16 September 2026 14:32

Jakarta: Presiden Prabowo Subianto menyatakan bahwa evaluasi maupun perombakan kabinet (reshuffle) menjelang dua tahun masa kepemimpinannya merupakan hal yang logis. Waktu dua tahun dinilai cukup bagi setiap menteri dan pembantu presiden untuk membuktikan kemampuan serta kinerjanya. 

"Saya kira itu sesuatu yang logis. Dua tahun, jadi masing-masing sudah punya waktu untuk membuktikan kemampuannya," ujar Presiden Prabowo dalam tayangan Metro Siang Metro TV, Rabu, 16 September 2026.

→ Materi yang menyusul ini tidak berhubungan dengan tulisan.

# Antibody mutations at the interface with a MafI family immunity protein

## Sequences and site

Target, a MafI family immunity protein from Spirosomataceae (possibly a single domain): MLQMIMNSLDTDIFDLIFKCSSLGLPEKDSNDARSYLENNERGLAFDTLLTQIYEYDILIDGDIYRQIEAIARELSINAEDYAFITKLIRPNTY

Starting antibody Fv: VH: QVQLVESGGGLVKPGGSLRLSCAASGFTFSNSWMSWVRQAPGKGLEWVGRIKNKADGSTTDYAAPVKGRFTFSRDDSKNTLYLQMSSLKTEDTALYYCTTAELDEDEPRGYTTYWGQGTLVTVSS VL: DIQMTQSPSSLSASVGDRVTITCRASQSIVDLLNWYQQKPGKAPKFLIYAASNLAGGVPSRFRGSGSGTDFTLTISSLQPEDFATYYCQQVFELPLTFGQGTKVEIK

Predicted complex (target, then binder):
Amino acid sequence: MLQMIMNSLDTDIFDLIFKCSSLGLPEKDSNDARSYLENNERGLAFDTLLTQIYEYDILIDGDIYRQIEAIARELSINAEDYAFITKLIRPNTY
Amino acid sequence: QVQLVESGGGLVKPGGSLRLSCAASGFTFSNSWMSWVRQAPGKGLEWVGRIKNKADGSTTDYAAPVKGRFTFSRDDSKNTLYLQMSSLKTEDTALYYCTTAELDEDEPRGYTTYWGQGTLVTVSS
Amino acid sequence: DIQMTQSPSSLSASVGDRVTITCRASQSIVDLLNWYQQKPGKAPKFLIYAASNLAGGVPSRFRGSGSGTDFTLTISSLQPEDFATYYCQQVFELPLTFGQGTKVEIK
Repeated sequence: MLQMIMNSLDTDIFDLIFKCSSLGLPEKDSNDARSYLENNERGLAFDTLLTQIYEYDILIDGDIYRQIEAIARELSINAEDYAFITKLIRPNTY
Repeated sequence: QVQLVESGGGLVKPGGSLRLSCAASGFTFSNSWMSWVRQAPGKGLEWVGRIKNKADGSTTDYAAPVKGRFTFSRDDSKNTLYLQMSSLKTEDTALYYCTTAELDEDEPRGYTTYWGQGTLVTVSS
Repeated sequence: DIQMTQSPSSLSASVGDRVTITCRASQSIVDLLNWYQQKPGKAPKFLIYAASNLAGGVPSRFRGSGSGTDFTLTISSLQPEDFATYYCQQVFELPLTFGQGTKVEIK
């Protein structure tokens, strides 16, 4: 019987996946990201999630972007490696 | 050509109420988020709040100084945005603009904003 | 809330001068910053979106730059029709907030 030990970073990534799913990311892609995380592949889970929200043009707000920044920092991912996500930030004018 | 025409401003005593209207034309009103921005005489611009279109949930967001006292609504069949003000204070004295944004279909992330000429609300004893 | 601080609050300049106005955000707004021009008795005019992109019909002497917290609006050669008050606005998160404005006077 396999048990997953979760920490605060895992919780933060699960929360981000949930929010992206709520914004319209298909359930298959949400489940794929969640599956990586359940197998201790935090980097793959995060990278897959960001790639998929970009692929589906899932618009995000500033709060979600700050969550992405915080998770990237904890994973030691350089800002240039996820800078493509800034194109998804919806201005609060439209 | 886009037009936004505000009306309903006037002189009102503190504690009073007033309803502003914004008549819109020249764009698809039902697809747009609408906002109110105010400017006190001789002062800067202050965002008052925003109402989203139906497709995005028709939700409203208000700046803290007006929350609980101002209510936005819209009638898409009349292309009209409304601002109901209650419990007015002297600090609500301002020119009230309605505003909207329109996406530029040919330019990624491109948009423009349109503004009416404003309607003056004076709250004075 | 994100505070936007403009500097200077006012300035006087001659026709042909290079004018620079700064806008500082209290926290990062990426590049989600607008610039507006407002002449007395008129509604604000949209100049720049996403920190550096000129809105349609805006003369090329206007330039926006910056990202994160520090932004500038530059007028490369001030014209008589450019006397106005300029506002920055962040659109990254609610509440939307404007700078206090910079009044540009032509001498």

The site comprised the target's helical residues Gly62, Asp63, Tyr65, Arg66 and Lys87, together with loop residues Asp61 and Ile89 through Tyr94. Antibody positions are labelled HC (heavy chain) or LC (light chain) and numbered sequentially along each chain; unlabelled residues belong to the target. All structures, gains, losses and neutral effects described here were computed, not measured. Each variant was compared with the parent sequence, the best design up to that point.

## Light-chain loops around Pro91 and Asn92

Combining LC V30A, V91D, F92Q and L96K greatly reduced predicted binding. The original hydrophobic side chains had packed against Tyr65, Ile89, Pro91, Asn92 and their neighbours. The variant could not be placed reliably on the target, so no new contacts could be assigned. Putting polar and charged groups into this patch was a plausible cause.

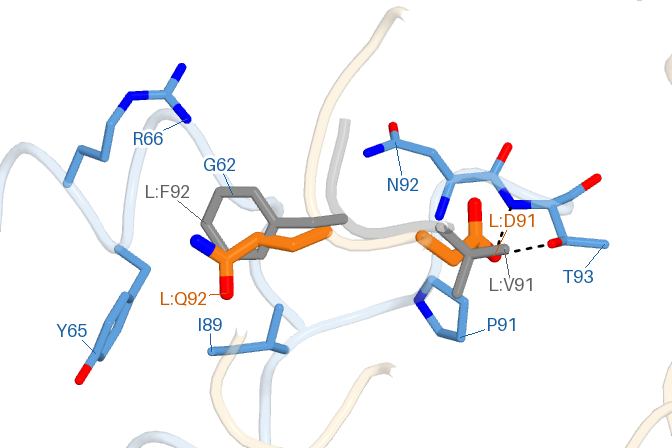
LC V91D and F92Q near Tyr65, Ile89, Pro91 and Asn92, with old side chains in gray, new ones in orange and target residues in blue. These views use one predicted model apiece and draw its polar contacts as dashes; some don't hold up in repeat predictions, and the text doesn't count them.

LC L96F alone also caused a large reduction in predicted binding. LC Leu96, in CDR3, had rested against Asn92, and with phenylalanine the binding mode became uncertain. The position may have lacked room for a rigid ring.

Di satu sisi, Presiden Prabowo memastikan seluruh jajaran anggota Kabinet Merah Putih sudah bekerja dengan baik sejauh ini. Setiap menteri dan wakil menteri (wamen) sudah bekerja kompak dengan pembagian tugasnya masing-masing.

"Secara objektif saya harus mengatakan bahwa tim saya bekerja oke. Tapi saya katakan juga kepada tim, ibarat kita satu kesebelasan sepak bola, ada pemain inti, ada striker, ada cadangan. Jadi, saya fokus dulu karena Indonesia ini begitu rumit masalahnya, kita harus fokus kepada hal yang mendasar," ungkap Prabowo.
 


Menurut Presiden Prabowo, reshuffle dapat dilakukan guna mengoptimalkan promosi jabatan, menempatkan pejabat sesuai kompetensinya, serta mengganti pejabat yang dinilai tidak cocok atau sedang tersandung masalah.

Dia pun menyoroti penindakan kasus hukum oleh Komisi Pemberantasan Korupsi (KPK) yang melibatkan jajarannya. Presiden Prabowo menegaskan tidak akan menghalangi proses hukum selama terdapat bukti yang cukup.

"Kalau ada bukti, silakan. Sebenarnya ada wamen saya, ya itu tanggung jawab dia," tutur Prabowo.

Fokus utama pemerintah saat ini, kata Presiden Prabowo, adalah menyelesaikan berbagai persoalan mendasar. Prioritas tersebut mencakup pemenuhan kebutuhan pangan nasional, pengamanan pasokan BBM melalui pengembangan B50 berbasis kelapa sawit hingga energi tenaga surya, serta penghentian aliran dana ke luar negeri.

Selain itu, pemerintah menargetkan penanganan kelaparan anak, pengentasan stunting, penanggulangan kemiskinan ekstrem, serta efisiensi anggaran guna mencegah kebocoran demi mendorong investasi dan pembukaan lapangan kerja.